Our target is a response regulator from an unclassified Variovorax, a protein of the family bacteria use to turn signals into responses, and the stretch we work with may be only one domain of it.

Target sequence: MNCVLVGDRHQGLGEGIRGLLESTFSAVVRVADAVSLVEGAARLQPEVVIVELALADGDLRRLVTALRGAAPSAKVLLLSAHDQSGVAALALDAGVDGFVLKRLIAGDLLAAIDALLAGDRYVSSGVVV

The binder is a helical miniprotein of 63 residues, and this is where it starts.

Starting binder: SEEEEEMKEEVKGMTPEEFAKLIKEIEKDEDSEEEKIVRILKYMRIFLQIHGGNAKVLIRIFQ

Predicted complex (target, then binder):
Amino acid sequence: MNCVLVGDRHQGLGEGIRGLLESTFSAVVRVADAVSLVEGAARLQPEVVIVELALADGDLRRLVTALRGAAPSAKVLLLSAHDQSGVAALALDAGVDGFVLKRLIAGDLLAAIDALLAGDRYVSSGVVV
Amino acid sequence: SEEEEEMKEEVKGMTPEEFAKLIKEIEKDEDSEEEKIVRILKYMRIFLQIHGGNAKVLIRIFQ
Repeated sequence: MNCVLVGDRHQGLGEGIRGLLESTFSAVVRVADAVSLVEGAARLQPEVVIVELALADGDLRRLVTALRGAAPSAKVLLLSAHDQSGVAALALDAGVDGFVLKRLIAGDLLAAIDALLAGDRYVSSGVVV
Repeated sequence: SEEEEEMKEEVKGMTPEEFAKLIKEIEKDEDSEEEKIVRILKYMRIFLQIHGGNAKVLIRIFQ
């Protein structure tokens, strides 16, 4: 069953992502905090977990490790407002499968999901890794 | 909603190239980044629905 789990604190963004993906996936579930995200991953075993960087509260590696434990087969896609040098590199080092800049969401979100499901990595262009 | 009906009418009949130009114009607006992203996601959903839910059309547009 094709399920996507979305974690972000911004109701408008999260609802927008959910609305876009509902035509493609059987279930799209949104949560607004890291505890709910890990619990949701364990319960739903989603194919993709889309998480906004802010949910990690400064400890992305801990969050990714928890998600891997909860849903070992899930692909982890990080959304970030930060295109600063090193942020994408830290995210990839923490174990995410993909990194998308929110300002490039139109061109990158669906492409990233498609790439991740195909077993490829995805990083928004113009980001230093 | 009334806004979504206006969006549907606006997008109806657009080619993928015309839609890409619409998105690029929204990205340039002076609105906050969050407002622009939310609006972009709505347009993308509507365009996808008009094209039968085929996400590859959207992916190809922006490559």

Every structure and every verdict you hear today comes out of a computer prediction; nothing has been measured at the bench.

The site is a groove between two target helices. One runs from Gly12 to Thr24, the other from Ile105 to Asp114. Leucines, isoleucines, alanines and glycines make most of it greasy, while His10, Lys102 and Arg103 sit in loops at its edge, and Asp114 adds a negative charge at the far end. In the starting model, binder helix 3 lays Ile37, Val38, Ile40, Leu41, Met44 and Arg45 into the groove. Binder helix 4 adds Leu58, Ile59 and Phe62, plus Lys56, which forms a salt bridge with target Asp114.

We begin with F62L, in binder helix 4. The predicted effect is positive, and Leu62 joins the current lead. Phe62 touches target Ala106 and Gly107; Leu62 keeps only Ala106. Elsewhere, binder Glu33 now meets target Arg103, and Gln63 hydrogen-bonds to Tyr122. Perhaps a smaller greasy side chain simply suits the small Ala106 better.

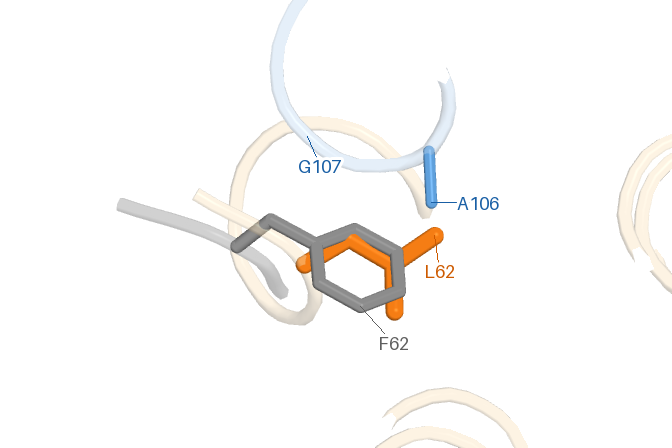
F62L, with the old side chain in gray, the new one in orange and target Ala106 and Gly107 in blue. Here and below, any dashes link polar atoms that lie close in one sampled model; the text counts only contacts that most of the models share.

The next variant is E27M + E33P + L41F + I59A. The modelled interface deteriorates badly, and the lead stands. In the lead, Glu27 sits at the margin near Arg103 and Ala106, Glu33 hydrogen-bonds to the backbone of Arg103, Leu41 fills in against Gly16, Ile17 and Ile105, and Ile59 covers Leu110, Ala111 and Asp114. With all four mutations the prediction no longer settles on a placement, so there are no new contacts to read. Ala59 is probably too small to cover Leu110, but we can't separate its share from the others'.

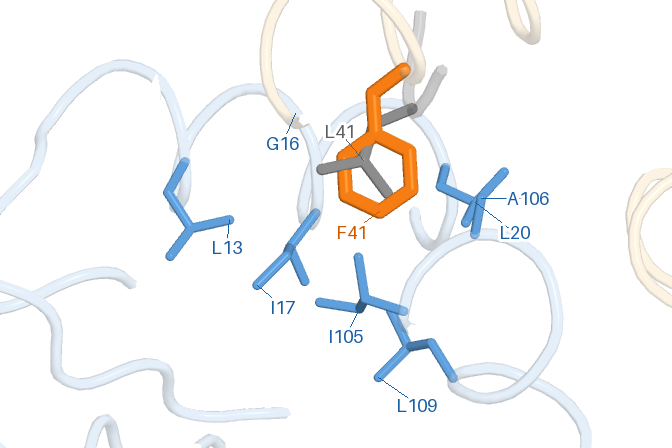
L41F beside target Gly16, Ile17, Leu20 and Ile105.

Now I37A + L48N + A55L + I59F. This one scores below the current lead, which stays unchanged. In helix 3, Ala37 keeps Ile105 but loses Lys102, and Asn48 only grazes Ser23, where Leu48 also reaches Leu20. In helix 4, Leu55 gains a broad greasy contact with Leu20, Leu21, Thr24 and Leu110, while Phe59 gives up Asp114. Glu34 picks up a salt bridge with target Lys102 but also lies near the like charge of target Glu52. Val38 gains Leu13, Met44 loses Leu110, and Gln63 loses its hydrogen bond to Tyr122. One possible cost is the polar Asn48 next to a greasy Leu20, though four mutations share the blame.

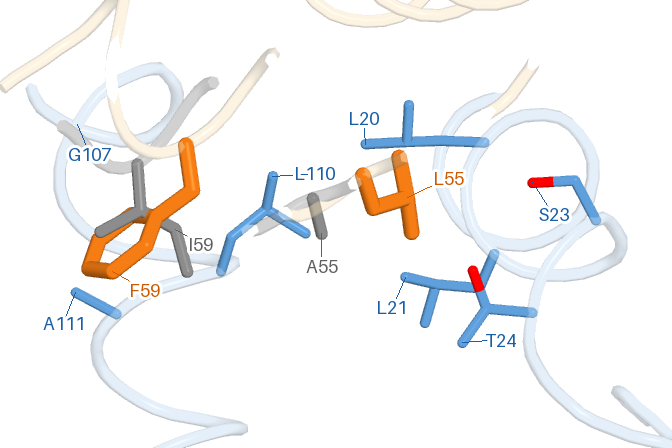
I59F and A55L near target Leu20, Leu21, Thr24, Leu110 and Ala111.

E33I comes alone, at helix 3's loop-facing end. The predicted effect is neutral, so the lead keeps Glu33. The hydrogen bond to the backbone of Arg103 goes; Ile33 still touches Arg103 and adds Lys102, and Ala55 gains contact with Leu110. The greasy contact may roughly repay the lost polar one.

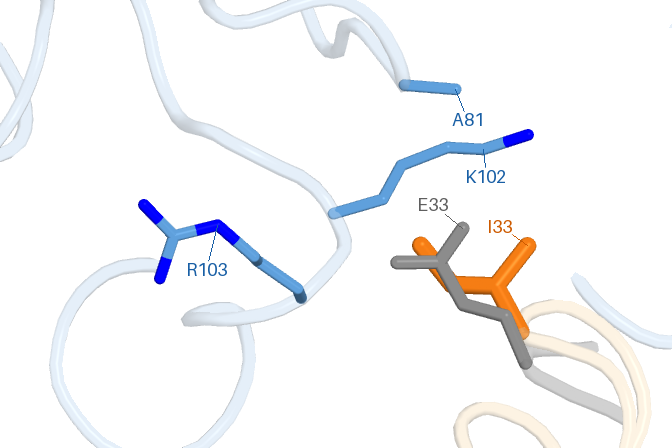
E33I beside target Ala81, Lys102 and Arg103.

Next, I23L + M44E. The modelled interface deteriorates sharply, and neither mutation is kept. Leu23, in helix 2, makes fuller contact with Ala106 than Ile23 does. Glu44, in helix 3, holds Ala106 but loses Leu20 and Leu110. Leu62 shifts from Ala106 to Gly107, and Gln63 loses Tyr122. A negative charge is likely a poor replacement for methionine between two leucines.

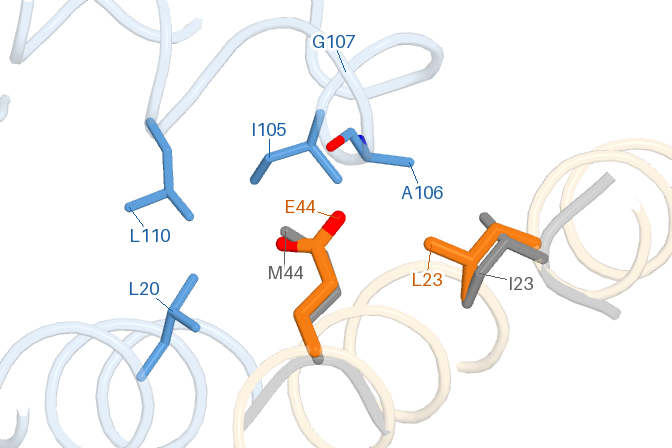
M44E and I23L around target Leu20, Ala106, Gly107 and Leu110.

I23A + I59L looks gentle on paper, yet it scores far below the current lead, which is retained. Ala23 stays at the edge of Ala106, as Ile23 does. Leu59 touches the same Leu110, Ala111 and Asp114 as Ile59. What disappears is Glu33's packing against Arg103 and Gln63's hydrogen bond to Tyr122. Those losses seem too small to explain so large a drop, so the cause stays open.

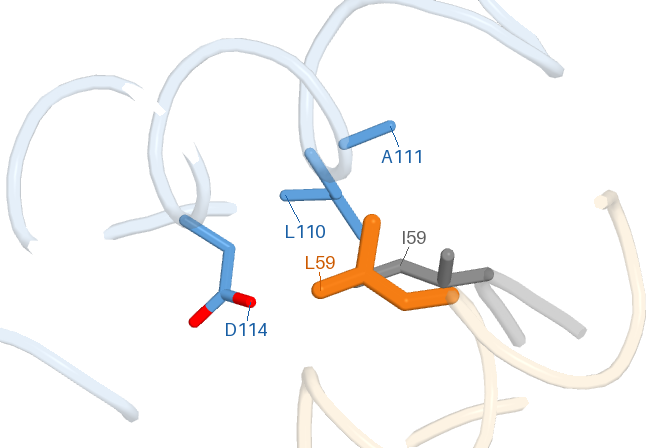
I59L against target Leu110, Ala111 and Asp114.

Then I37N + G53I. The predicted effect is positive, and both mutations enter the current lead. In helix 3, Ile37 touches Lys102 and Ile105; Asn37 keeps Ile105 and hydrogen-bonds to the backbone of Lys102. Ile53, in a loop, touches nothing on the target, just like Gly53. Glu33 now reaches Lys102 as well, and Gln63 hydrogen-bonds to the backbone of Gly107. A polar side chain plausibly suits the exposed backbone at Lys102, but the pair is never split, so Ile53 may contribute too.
****************
* _TASK BRIEF_:
An exact copy of the records is required. Pictures do not belong in it.

* _RESULT OF THIS TASK_:
Our target is a response regulator from an unclassified Variovorax, a protein of the family bacteria use to turn signals into responses, and the stretch we work with may be only one domain of it.

Target sequence: MNCVLVGDRHQGLGEGIRGLLESTFSAVVRVADAVSLVEGAARLQPEVVIVELALADGDLRRLVTALRGAAPSAKVLLLSAHDQSGVAALALDAGVDGFVLKRLIAGDLLAAIDALLAGDRYVSSGVVV

The binder is a helical miniprotein of 63 residues, and this is where it starts.

Starting binder: SEEEEEMKEEVKGMTPEEFAKLIKEIEKDEDSEEEKIVRILKYMRIFLQIHGGNAKVLIRIFQ

Predicted complex (target, then binder):
Amino acid sequence: MNCVLVGDRHQGLGEGIRGLLESTFSAVVRVADAVSLVEGAARLQPEVVIVELALADGDLRRLVTALRGAAPSAKVLLLSAHDQSGVAALALDAGVDGFVLKRLIAGDLLAAIDALLAGDRYVSSGVVV
Amino acid sequence: SEEEEEMKEEVKGMTPEEFAKLIKEIEKDEDSEEEKIVRILKYMRIFLQIHGGNAKVLIRIFQ
Repeated sequence: MNCVLVGDRHQGLGEGIRGLLESTFSAVVRVADAVSLVEGAARLQPEVVIVELALADGDLRRLVTALRGAAPSAKVLLLSAHDQSGVAALALDAGVDGFVLKRLIAGDLLAAIDALLAGDRYVSSGVVV
Repeated sequence: SEEEEEMKEEVKGMTPEEFAKLIKEIEKDEDSEEEKIVRILKYMRIFLQIHGGNAKVLIRIFQ
């Protein structure tokens, strides 16, 4: 069953992502905090977990490790407002499968999901890794 | 909603190239980044629905 789990604190963004993906996936579930995200991953075993960087509260590696434990087969896609040098590199080092800049969401979100499901990595262009 | 009906009418009949130009114009607006992203996601959903839910059309547009 094709399920996507979305974690972000911004109701408008999260609802927008959910609305876009509902035509493609059987279930799209949104949560607004890291505890709910890990619990949701364990319960739903989603194919993709889309998480906004802010949910990690400064400890992305801990969050990714928890998600891997909860849903070992899930692909982890990080959304970030930060295109600063090193942020994408830290995210990839923490174990995410993909990194998308929110300002490039139109061109990158669906492409990233498609790439991740195909077993490829995805990083928004113009980001230093 | 009334806004979504206006969006549907606006997008109806657009080619993928015309839609890409619409998105690029929204990205340039002076609105906050969050407002622009939310609006972009709505347009993308509507365009996808008009094209039968085929996400590859959207992916190809922006490559």

Every structure and every verdict you hear today comes out of a computer prediction; nothing has been measured at the bench.

The site is a groove between two target helices. One runs from Gly12 to Thr24, the other from Ile105 to Asp114. Leucines, isoleucines, alanines and glycines make most of it greasy, while His10, Lys102 and Arg103 sit in loops at its edge, and Asp114 adds a negative charge at the far end. In the starting model, binder helix 3 lays Ile37, Val38, Ile40, Leu41, Met44 and Arg45 into the groove. Binder helix 4 adds Leu58, Ile59 and Phe62, plus Lys56, which forms a salt bridge with target Asp114.

We begin with F62L, in binder helix 4. The predicted effect is positive, and Leu62 joins the current lead. Phe62 touches target Ala106 and Gly107; Leu62 keeps only Ala106. Elsewhere, binder Glu33 now meets target Arg103, and Gln63 hydrogen-bonds to Tyr122. Perhaps a smaller greasy side chain simply suits the small Ala106 better.

F62L, with the old side chain in gray, the new one in orange and target Ala106 and Gly107 in blue. Here and below, any dashes link polar atoms that lie close in one sampled model; the text counts only contacts that most of the models share.

The next variant is E27M + E33P + L41F + I59A. The modelled interface deteriorates badly, and the lead stands. In the lead, Glu27 sits at the margin near Arg103 and Ala106, Glu33 hydrogen-bonds to the backbone of Arg103, Leu41 fills in against Gly16, Ile17 and Ile105, and Ile59 covers Leu110, Ala111 and Asp114. With all four mutations the prediction no longer settles on a placement, so there are no new contacts to read. Ala59 is probably too small to cover Leu110, but we can't separate its share from the others'.

L41F beside target Gly16, Ile17, Leu20 and Ile105.

Now I37A + L48N + A55L + I59F. This one scores below the current lead, which stays unchanged. In helix 3, Ala37 keeps Ile105 but loses Lys102, and Asn48 only grazes Ser23, where Leu48 also reaches Leu20. In helix 4, Leu55 gains a broad greasy contact with Leu20, Leu21, Thr24 and Leu110, while Phe59 gives up Asp114. Glu34 picks up a salt bridge with target Lys102 but also lies near the like charge of target Glu52. Val38 gains Leu13, Met44 loses Leu110, and Gln63 loses its hydrogen bond to Tyr122. One possible cost is the polar Asn48 next to a greasy Leu20, though four mutations share the blame.

I59F and A55L near target Leu20, Leu21, Thr24, Leu110 and Ala111.

E33I comes alone, at helix 3's loop-facing end. The predicted effect is neutral, so the lead keeps Glu33. The hydrogen bond to the backbone of Arg103 goes; Ile33 still touches Arg103 and adds Lys102, and Ala55 gains contact with Leu110. The greasy contact may roughly repay the lost polar one.

E33I beside target Ala81, Lys102 and Arg103.

Next, I23L + M44E. The modelled interface deteriorates sharply, and neither mutation is kept. Leu23, in helix 2, makes fuller contact with Ala106 than Ile23 does. Glu44, in helix 3, holds Ala106 but loses Leu20 and Leu110. Leu62 shifts from Ala106 to Gly107, and Gln63 loses Tyr122. A negative charge is likely a poor replacement for methionine between two leucines.

M44E and I23L around target Leu20, Ala106, Gly107 and Leu110.

I23A + I59L looks gentle on paper, yet it scores far below the current lead, which is retained. Ala23 stays at the edge of Ala106, as Ile23 does. Leu59 touches the same Leu110, Ala111 and Asp114 as Ile59. What disappears is Glu33's packing against Arg103 and Gln63's hydrogen bond to Tyr122. Those losses seem too small to explain so large a drop, so the cause stays open.

I59L against target Leu110, Ala111 and Asp114.

Then I37N + G53I. The predicted effect is positive, and both mutations enter the current lead. In helix 3, Ile37 touches Lys102 and Ile105; Asn37 keeps Ile105 and hydrogen-bonds to the backbone of Lys102. Ile53, in a loop, touches nothing on the target, just like Gly53. Glu33 now reaches Lys102 as well, and Gln63 hydrogen-bonds to the backbone of Gly107. A polar side chain plausibly suits the exposed backbone at Lys102, but the pair is never split, so Ile53 may contribute too.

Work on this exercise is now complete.